Best Walk Ever (Part 1)

(A view from the hayfield. November 25, 2006.)

I did it! I walked the entire 1/2 mile around the property. I’m very pleased with myself. Very pleased.

It took me a little over an hour. It’s usually a 15-20 minute walk if I’m out there for the exercise of it. Shorter if I’m running part of it, and longer, of course, if I slow down to enjoy the walk itself for the sake of the walk itself. I walked very, very slowly, using my hiking stick to keep my balance. I stopped to rest. A lot. I took my camera with me because bringing the camera along on any walk or hike always slows me down. It doesn’t slow me down as much as the pain does, though, and I was amazed at the little things I noticed while being forced to walk at a snail’s pace.

When we first bought the property we were cited (ticketed) by the county for two very large, very dead trees that were out near the road and considered (by the county) as possible hazards. Because we’re good citizens, we hired someone to chop down the trees. The guy that did it isn’t the brightest bulb in the pack and he failed to follow our directions to chop the trees into small enough pieces for us to use as firewood. This turned out to be a serendipitous event. We took several of those large, round stumps of wood and rolled them to various spots around the pond so that if one was out for a leisurely stroll and one wanted to rest for a while or just stop and admire the view, one would have a place to plant one’s bottom. They make nice little seats. I’ve never been as glad to have those out there as I was today.

And now, since I’m somewhat bored and need the rest, here is part one of the photo version of my walk around the pond today. As always, you can click on the photo for a larger view.


On the eastern part of our property is what will come to be known as the former hayfield. When we first bought the place a few years ago, there was a farmer down the road who asked if we’d let the hayfield grow. In exchange, he would come down twice a year to mow it and bale the hay. In further exchange, since he was doing all the work, the hay was his to do with as he likes. We agreed, thinking this was a great way to get out of mowing part of the property. And it was.

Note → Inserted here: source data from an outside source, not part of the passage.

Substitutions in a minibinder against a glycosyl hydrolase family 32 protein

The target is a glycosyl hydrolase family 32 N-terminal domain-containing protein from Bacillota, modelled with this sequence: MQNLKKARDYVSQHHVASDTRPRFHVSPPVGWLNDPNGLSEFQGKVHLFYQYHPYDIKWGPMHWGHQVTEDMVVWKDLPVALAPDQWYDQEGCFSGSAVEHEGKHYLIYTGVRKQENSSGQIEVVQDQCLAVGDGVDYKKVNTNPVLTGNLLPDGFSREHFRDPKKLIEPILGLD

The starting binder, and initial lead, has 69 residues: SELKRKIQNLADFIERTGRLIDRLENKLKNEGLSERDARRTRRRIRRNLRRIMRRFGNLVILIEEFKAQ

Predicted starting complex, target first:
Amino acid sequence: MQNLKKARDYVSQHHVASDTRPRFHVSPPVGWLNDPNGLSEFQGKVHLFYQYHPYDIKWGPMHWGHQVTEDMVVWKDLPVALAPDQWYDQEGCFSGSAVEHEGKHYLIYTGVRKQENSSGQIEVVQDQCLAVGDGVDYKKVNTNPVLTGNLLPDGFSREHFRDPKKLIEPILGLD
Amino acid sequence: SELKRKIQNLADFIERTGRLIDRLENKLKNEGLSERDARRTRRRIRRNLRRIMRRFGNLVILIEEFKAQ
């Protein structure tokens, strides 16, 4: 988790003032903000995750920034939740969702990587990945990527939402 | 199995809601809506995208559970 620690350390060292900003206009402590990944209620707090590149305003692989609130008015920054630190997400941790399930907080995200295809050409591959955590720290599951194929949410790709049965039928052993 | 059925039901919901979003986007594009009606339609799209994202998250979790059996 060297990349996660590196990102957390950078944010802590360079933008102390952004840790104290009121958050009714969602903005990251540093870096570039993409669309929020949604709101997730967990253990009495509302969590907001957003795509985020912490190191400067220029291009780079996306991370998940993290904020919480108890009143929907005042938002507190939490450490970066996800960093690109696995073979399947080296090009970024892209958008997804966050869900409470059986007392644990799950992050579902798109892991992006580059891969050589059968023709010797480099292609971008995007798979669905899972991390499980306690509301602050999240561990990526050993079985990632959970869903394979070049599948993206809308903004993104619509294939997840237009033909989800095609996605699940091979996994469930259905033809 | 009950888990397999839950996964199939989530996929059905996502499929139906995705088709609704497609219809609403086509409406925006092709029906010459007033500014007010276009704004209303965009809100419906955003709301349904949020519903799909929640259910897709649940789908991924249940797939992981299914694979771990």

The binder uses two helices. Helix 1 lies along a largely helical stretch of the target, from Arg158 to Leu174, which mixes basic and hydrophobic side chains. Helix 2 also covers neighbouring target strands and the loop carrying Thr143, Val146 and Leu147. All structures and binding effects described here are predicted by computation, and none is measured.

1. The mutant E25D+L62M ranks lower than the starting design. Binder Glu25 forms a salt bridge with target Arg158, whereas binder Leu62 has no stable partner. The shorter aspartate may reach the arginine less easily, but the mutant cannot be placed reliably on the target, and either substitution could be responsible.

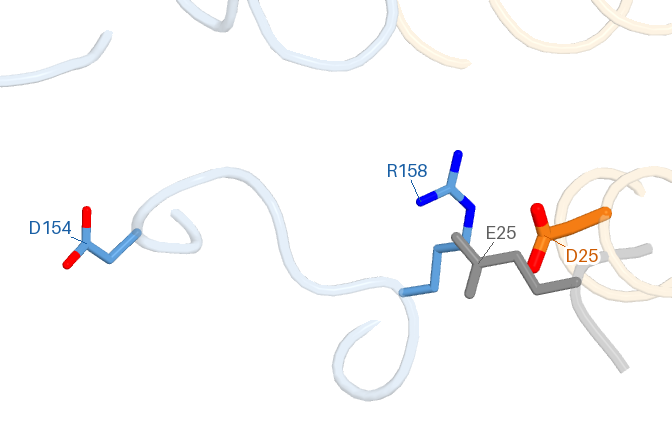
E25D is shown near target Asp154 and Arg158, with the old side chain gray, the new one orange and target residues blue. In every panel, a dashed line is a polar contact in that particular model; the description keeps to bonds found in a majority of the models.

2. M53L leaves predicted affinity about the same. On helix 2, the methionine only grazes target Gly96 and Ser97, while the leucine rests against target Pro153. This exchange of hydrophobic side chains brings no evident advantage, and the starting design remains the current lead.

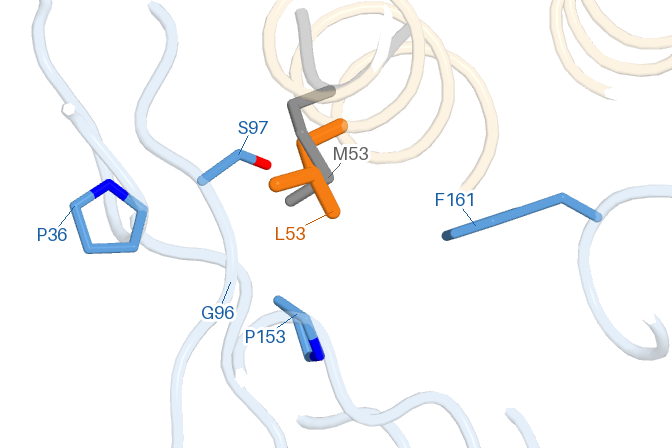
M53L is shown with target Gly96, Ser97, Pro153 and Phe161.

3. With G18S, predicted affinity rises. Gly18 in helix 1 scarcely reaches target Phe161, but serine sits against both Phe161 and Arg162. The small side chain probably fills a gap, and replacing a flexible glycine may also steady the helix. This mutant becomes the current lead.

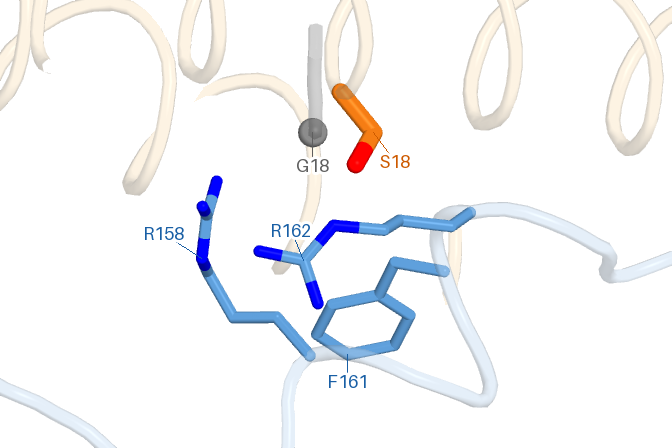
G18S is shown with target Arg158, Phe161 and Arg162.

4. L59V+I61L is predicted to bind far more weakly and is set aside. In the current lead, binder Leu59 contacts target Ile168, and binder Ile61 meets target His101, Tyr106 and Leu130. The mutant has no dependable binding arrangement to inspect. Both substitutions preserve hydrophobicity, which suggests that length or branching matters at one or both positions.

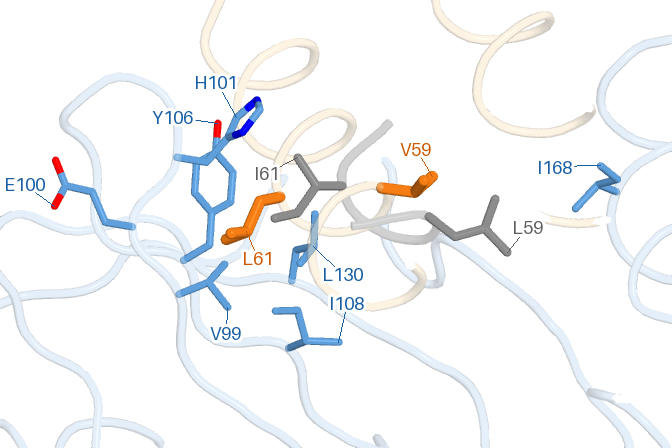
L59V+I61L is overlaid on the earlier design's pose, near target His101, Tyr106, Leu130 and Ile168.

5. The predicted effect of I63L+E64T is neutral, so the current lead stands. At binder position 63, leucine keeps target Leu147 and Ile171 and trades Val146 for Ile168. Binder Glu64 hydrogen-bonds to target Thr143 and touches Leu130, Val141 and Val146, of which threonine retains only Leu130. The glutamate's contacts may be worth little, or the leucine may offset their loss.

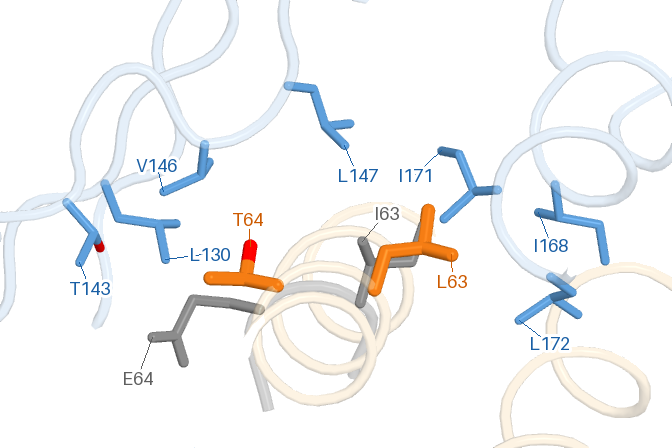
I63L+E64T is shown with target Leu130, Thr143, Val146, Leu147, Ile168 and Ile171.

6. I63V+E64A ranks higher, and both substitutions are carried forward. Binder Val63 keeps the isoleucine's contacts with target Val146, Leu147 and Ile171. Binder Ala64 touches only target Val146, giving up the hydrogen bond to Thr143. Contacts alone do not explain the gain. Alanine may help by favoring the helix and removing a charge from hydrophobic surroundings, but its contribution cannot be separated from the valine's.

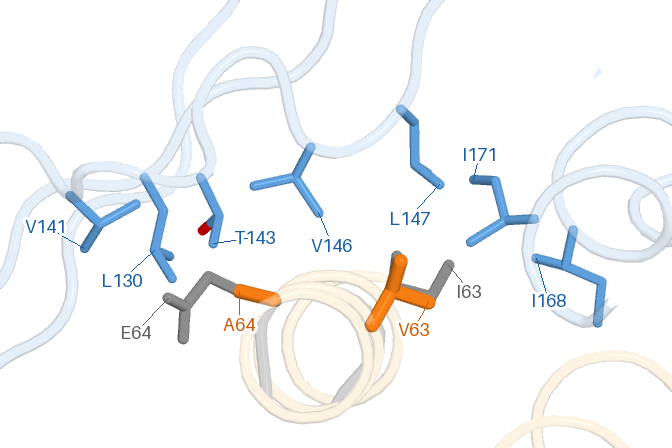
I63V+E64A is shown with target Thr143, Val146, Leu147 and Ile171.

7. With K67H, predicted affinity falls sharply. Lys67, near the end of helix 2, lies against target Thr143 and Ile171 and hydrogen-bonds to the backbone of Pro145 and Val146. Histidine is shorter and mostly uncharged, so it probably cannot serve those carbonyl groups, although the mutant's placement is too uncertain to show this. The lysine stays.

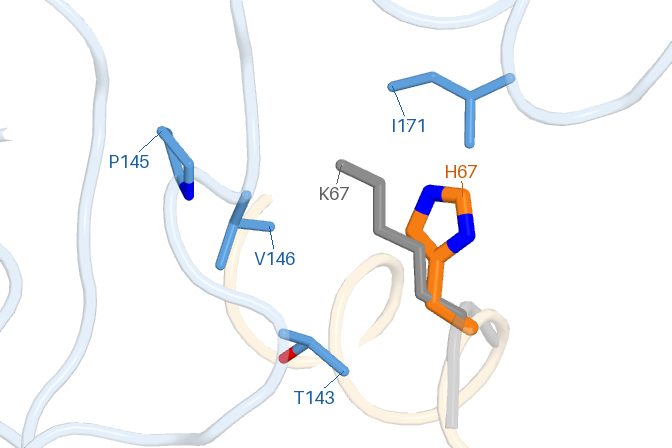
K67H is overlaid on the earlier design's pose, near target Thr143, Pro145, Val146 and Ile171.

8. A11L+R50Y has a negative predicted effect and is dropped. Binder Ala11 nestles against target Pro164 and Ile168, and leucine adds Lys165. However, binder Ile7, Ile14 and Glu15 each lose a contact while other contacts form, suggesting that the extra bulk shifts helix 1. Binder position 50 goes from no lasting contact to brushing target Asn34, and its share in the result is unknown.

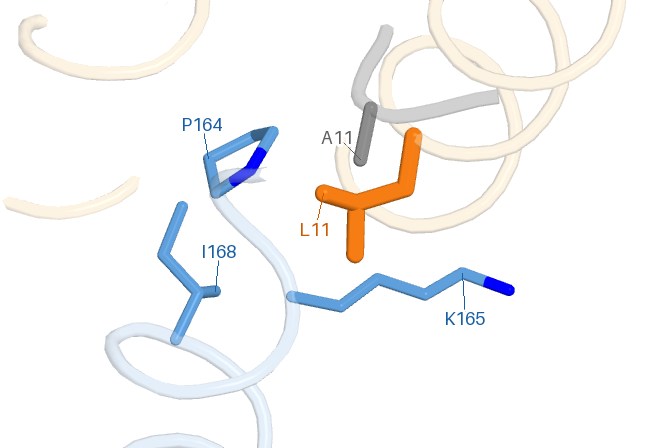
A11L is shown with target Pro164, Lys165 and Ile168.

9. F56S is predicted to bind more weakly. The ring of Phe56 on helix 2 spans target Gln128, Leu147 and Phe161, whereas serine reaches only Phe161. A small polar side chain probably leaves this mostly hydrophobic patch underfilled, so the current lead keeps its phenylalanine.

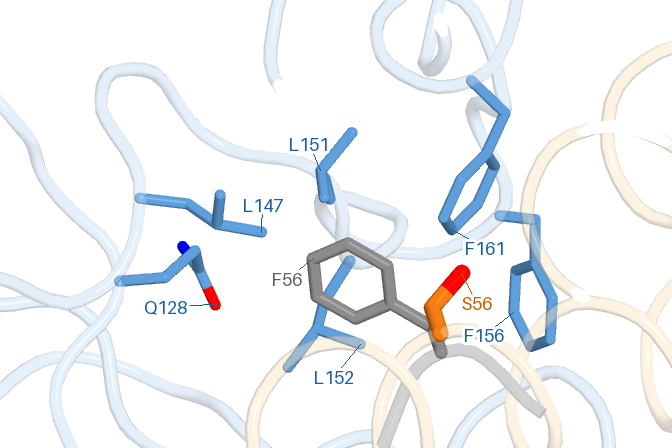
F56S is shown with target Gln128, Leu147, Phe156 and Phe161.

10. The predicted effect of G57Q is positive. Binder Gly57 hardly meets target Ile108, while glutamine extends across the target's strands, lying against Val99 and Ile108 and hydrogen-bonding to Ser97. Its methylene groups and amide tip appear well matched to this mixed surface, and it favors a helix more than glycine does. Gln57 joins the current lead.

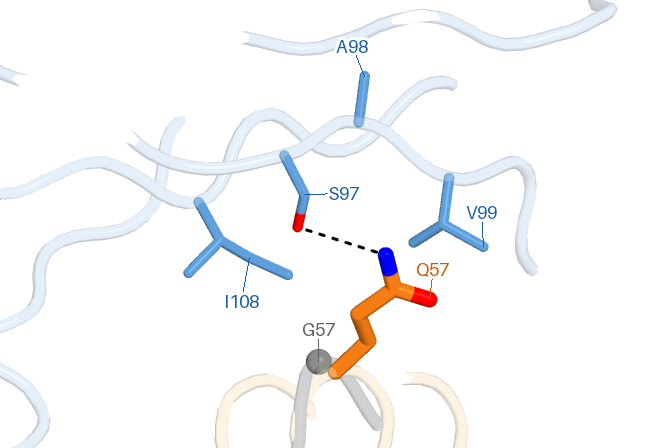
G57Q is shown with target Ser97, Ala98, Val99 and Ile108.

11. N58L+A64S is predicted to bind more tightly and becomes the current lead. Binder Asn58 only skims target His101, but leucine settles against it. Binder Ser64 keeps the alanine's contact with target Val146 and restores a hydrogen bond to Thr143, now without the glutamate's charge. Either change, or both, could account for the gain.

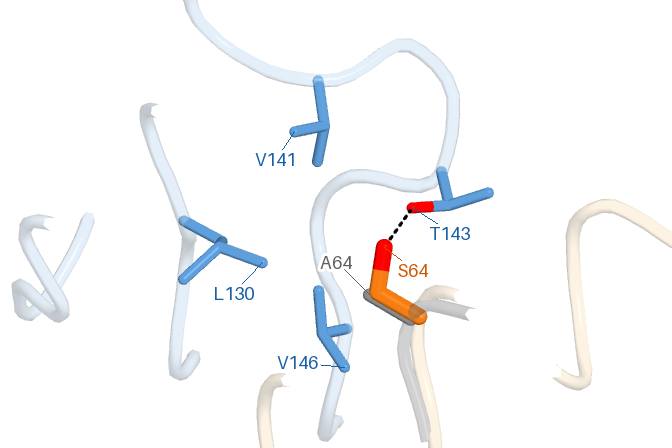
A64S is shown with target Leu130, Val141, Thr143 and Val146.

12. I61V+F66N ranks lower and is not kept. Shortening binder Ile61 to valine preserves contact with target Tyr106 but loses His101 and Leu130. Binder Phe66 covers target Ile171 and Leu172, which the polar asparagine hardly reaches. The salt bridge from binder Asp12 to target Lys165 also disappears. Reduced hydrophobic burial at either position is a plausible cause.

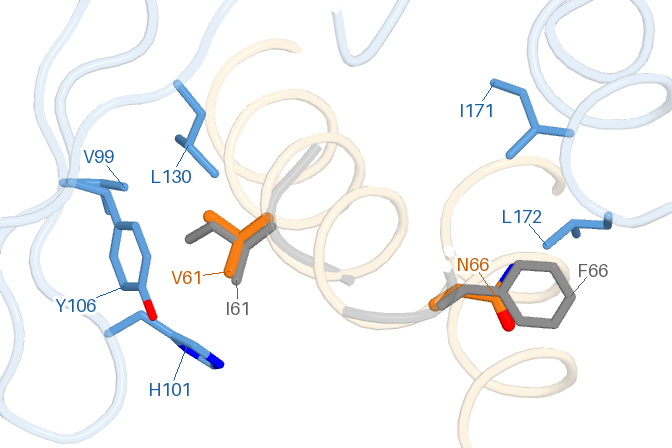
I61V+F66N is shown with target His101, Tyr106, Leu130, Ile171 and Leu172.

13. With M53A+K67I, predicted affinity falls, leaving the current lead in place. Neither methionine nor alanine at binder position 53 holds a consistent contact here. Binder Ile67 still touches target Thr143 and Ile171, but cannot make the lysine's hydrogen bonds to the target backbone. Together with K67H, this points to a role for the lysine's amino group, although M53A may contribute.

However, in the grand scheme of things, M the Elder and I both want more trees. Our little piece of property (about 8.5 acres, 1.5 acres of which is pond) was once part of a larger farm. The properties on either side of us were also part of that larger farm. Part of what made our piece of property so sweet to us were the woods at the back of the pond. M the Elder and I are very fond of trees. Native trees. Our neighbors, evidentally, are not fond of trees for they have these grand houses with great expanses of lawn. I gather they inherited that trend of nicely done lawns from the British. (There are numerous articles out there about how we in the U.S. got the whole lawn thing from the Brits, but I liked this quote best: “A lawn seems as British as warm beer and curly sandwiches, evoking a raft of pleasant images. Size doesn’t matter. It could be a neat patch of green in a suburban front garden, or a wide sweep of grassy carpet in a grand country house.” You can find the article I stole that from here.)

Last spring we planted over 100 trees, most of them in the hayfield. We “fired” the farmer, so to speak, although I’m not sure that’s accurate as he cut the above bale of hay about 2 years ago and has forgotten to come back and get it. I think he gave up before we “fired” him. He has a reputation in the community for being a lazy farmer.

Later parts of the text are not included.